Multisensor Data Fusion for Automatized Insect Monitoring (KInsecta)
Martin Tschaikner, Danja Brandt, Henning Schmidt, Felix Bießmann, Teodor Chiaburu, Ilona Schrimpf, Thomas Schrimpf, Alexandra Stadel, Frank Haußer, Ingeborg Beckers
TL;DR
The paper tackles the need for non-lethal, scalable insect monitoring amid global declines by proposing a low-cost, multisensor platform that fuses camera imagery, optoacoustic wingbeat sensing, and environmental measurements, managed on a Raspberry Pi with a web-based data app. It demonstrates a hierarchical GBIF-taxon classification approach and a data-fusion framework to improve predictive power from heterogeneous signals. In a proof-of-concept with a small, highly unbalanced dataset of 7 species, camera-based classification achieved about 0.92 accuracy, while wingbeat-only performance lagged due to data limitations, underscoring the potential of multisensor fusion pending larger datasets.
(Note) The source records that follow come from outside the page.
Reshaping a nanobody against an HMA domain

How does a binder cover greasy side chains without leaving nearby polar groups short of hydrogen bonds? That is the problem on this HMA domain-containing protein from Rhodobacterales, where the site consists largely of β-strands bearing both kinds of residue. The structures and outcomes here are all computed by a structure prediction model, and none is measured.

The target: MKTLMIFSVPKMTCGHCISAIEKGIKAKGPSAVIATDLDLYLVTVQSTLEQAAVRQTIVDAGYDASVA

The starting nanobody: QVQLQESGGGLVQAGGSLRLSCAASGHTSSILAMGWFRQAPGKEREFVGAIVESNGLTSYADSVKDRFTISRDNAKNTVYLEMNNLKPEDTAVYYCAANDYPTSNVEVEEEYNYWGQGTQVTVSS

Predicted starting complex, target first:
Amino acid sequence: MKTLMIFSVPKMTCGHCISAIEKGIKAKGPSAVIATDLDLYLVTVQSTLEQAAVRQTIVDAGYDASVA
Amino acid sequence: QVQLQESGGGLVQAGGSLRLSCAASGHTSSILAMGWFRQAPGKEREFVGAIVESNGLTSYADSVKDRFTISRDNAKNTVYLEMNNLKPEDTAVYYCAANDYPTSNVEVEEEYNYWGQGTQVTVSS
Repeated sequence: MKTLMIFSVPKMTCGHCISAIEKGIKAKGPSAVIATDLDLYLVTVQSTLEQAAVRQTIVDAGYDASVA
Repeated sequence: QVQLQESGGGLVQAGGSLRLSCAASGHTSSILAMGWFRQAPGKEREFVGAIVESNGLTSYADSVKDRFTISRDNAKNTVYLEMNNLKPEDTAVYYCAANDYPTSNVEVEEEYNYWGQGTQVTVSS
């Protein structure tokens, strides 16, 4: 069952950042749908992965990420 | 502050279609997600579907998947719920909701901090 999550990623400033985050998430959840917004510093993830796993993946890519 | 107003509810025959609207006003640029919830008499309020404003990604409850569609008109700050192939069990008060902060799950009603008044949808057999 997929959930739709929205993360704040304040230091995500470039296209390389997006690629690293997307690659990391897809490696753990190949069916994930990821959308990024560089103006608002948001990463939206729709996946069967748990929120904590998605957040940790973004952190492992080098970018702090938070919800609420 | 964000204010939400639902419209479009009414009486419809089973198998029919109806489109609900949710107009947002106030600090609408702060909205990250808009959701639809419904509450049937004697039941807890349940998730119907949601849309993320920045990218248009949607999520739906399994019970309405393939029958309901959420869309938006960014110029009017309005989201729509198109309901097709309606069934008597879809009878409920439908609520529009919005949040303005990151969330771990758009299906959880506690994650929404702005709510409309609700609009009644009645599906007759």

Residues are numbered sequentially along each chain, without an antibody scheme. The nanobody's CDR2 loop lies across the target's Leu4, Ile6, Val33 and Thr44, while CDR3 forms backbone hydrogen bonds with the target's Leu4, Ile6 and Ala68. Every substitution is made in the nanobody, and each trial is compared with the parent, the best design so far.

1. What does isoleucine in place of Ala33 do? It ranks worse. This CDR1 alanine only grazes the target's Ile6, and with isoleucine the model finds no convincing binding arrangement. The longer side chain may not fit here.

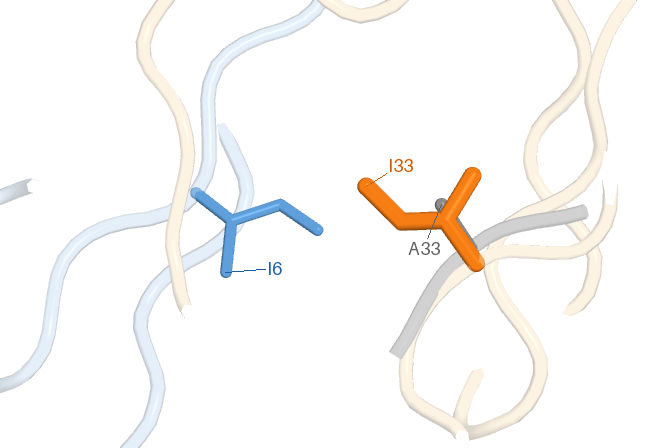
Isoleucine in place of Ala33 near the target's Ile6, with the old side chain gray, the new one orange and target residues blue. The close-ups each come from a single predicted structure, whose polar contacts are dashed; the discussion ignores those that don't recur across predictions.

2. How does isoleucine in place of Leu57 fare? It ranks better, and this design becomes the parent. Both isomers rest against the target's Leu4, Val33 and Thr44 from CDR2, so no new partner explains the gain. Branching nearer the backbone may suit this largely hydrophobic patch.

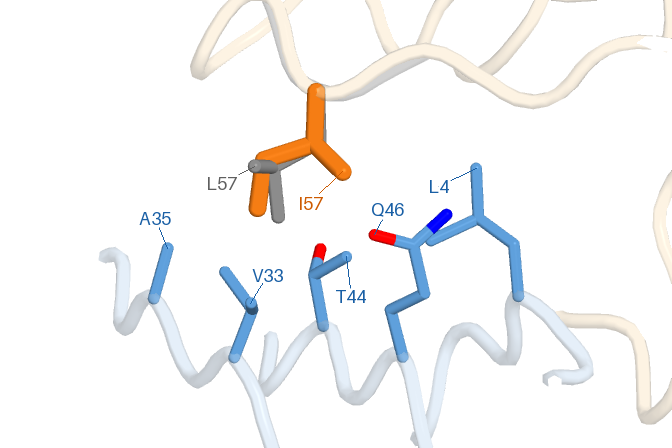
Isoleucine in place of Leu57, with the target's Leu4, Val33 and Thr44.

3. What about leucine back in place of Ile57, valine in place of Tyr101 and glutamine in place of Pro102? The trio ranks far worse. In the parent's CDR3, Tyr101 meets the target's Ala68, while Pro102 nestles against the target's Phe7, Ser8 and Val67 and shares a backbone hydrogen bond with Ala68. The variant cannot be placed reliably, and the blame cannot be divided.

The system supports biodiversity and agricultural studies and enables citizen-science integration for live, reproducible insect monitoring.
Abstract
Insect populations are declining globally, making systematic monitoring essential for conservation. Most classical methods involve death traps and counter insect conservation. This paper presents a multisensor approach that uses AI-based data fusion for insect classification. The system is designed as low-cost setup and consists of a camera module and an optical wing beat sensor as well as environmental sensors to measure temperature, irradiance or daytime as prior information. The system has been tested in the laboratory and in the field. First tests on a small very unbalanced data set with 7 species show promising results for species classification. The multisensor system will support biodiversity and agriculture studies.